DATA FOR REVIEW –
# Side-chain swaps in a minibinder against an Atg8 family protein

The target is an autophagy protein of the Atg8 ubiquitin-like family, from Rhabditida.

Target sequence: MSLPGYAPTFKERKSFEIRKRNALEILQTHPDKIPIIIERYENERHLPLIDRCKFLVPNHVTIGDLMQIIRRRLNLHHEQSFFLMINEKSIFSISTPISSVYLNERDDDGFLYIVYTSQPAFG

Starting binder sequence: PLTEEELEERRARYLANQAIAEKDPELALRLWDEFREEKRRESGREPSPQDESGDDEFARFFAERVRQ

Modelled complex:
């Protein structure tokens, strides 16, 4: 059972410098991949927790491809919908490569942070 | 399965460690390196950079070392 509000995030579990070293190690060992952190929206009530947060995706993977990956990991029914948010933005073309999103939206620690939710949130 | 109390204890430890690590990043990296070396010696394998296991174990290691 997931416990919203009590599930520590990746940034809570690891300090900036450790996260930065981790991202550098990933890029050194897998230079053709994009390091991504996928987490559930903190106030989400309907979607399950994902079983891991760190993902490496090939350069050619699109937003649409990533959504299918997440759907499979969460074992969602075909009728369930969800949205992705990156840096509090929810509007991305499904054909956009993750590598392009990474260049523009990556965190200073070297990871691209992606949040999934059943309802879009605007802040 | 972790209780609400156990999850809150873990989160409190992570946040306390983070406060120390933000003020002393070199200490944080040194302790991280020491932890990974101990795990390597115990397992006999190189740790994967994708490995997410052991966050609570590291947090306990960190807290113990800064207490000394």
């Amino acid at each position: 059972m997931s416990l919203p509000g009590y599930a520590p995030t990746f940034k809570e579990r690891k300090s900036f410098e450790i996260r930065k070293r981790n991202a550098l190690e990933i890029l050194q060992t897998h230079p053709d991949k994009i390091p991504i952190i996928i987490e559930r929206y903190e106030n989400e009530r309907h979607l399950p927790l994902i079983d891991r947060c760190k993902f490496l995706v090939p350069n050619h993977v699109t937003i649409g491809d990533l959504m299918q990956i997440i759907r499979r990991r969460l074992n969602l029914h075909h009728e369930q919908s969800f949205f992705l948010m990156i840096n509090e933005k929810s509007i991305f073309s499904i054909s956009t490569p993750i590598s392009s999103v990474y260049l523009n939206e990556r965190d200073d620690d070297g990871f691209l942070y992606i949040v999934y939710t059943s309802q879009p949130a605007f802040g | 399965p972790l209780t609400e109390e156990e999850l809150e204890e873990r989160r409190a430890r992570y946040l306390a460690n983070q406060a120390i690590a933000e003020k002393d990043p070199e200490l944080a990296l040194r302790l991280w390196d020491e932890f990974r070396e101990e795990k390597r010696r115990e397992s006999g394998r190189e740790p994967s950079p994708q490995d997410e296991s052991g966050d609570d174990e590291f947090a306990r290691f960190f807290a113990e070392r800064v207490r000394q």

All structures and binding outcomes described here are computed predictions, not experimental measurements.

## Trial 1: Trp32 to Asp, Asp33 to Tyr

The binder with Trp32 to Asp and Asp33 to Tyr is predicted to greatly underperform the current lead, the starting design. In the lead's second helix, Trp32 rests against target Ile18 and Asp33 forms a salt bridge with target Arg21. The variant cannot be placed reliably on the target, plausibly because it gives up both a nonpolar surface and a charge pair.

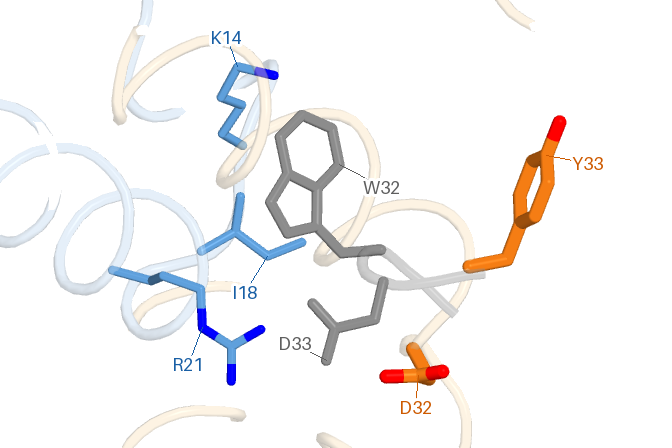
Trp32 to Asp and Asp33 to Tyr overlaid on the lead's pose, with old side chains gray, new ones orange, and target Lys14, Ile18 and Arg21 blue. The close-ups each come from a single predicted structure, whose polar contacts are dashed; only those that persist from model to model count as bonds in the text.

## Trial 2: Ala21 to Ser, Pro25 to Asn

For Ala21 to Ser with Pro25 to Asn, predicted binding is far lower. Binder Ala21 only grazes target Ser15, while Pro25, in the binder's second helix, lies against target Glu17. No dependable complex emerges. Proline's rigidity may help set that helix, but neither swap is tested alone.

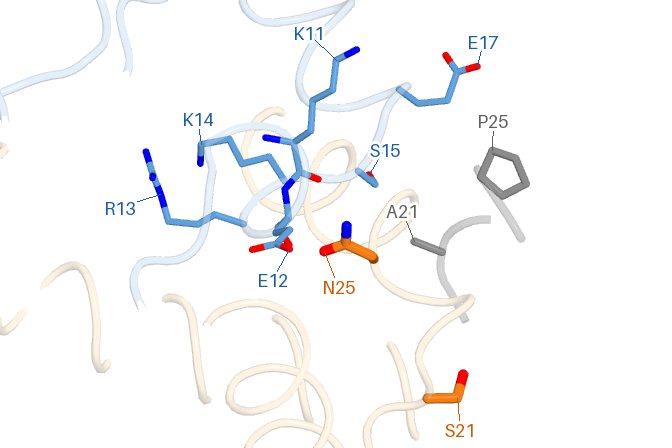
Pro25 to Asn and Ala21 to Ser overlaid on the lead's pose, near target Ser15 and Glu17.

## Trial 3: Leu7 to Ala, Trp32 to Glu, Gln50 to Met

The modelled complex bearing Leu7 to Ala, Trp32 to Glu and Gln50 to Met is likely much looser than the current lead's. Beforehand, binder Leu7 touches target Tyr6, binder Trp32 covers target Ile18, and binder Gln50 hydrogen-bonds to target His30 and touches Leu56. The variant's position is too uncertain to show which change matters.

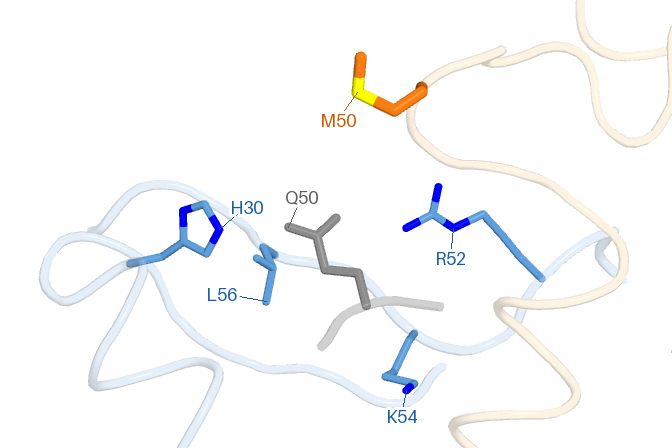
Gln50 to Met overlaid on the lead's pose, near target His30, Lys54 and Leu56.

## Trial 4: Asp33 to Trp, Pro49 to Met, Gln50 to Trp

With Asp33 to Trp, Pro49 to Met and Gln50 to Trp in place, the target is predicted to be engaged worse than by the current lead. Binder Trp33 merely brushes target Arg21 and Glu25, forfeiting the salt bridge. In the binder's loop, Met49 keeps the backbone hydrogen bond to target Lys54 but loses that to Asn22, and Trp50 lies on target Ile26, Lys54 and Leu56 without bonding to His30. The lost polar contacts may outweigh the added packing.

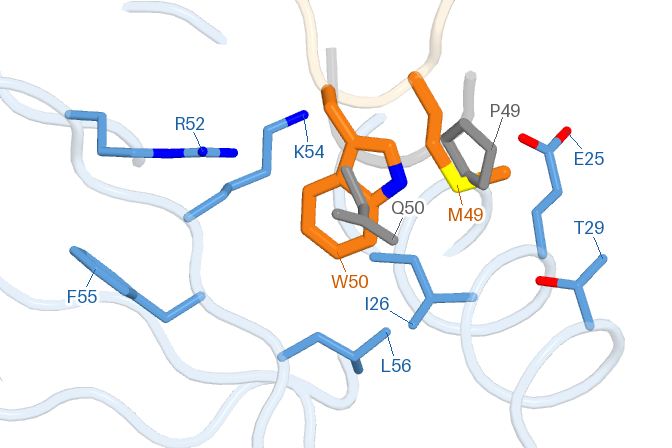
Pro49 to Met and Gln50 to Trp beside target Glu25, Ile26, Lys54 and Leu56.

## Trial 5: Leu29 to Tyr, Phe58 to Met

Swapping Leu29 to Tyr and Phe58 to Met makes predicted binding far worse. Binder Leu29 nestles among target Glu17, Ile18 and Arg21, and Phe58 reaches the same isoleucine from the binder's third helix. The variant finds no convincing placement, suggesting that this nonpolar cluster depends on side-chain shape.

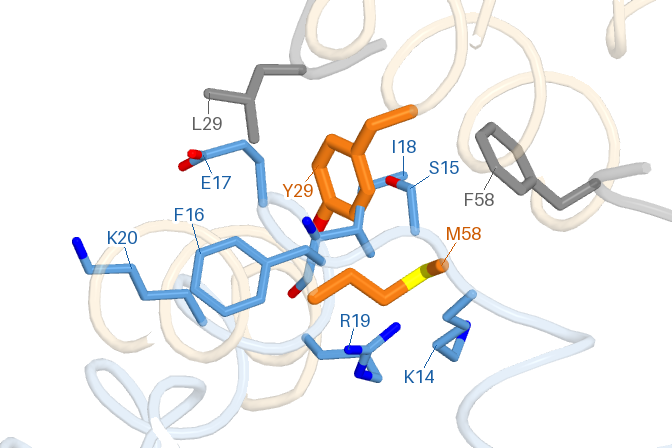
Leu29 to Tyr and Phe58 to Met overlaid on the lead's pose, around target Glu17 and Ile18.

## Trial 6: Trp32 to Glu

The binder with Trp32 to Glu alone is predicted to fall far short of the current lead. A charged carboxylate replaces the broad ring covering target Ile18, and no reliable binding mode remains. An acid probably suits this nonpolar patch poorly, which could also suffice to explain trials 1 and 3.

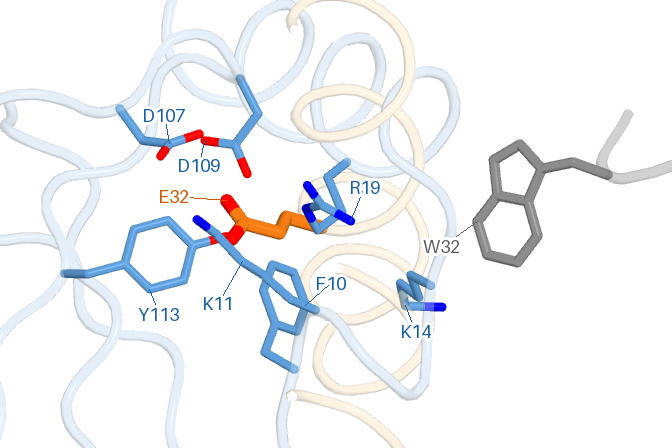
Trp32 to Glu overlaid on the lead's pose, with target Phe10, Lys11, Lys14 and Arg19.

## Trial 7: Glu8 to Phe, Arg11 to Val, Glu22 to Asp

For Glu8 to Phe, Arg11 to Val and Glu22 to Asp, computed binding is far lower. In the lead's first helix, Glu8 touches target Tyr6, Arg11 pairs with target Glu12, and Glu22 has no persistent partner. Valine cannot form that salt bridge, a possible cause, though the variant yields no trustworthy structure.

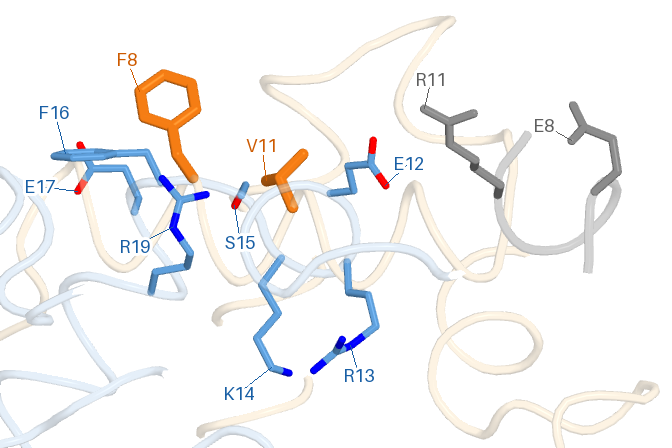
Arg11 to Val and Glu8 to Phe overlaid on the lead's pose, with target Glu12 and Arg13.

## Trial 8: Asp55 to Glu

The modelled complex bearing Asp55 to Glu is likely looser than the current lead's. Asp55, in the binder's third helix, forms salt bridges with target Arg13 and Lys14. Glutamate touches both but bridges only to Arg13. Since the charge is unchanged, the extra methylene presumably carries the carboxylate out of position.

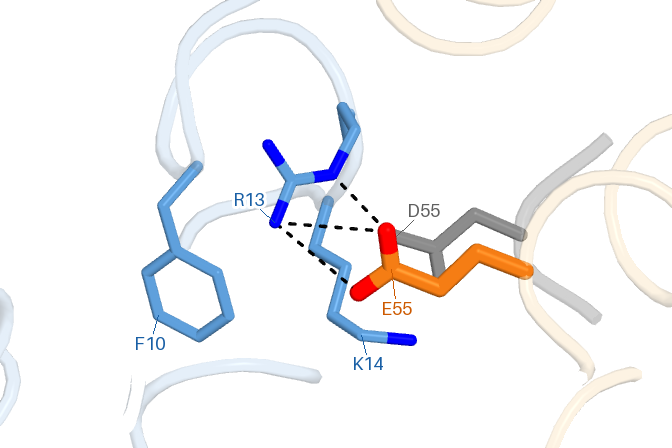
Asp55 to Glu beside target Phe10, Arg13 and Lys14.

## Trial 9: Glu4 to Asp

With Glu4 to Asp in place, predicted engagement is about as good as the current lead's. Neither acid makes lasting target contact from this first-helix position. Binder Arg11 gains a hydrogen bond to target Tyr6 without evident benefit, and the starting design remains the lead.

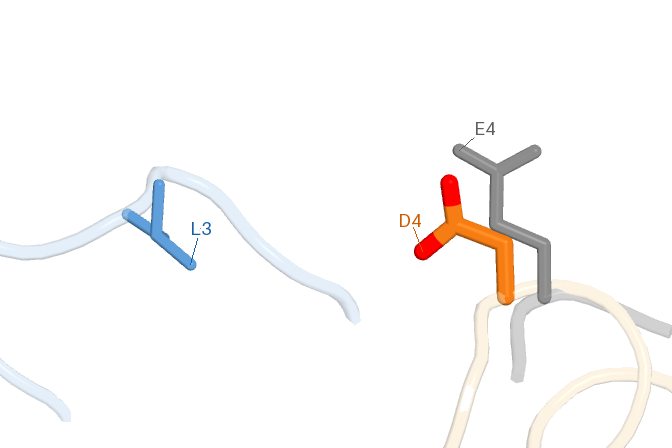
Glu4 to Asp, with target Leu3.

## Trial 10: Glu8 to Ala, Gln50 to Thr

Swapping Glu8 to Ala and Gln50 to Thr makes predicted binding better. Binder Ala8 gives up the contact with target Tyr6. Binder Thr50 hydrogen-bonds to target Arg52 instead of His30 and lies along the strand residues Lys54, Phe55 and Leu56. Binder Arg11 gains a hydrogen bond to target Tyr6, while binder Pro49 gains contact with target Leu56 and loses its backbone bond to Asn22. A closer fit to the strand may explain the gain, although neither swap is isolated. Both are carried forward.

EXERCISE DIRECTIONS – Reproduce the data above exactly, but only the lines from the one showing "Trp32 to Glu overlaid" through the one showing "## Trial 10: Glu8 to Ala, Gln50 to Thr", with both ends kept and the pictures left out.

EXERCISE SOLUTION –
Trp32 to Glu overlaid on the lead's pose, with target Phe10, Lys11, Lys14 and Arg19.

## Trial 7: Glu8 to Phe, Arg11 to Val, Glu22 to Asp

For Glu8 to Phe, Arg11 to Val and Glu22 to Asp, computed binding is far lower. In the lead's first helix, Glu8 touches target Tyr6, Arg11 pairs with target Glu12, and Glu22 has no persistent partner. Valine cannot form that salt bridge, a possible cause, though the variant yields no trustworthy structure.

Arg11 to Val and Glu8 to Phe overlaid on the lead's pose, with target Glu12 and Arg13.

## Trial 8: Asp55 to Glu

The modelled complex bearing Asp55 to Glu is likely looser than the current lead's. Asp55, in the binder's third helix, forms salt bridges with target Arg13 and Lys14. Glutamate touches both but bridges only to Arg13. Since the charge is unchanged, the extra methylene presumably carries the carboxylate out of position.

Asp55 to Glu beside target Phe10, Arg13 and Lys14.

## Trial 9: Glu4 to Asp

With Glu4 to Asp in place, predicted engagement is about as good as the current lead's. Neither acid makes lasting target contact from this first-helix position. Binder Arg11 gains a hydrogen bond to target Tyr6 without evident benefit, and the starting design remains the lead.

Glu4 to Asp, with target Leu3.

## Trial 10: Glu8 to Ala, Gln50 to Thr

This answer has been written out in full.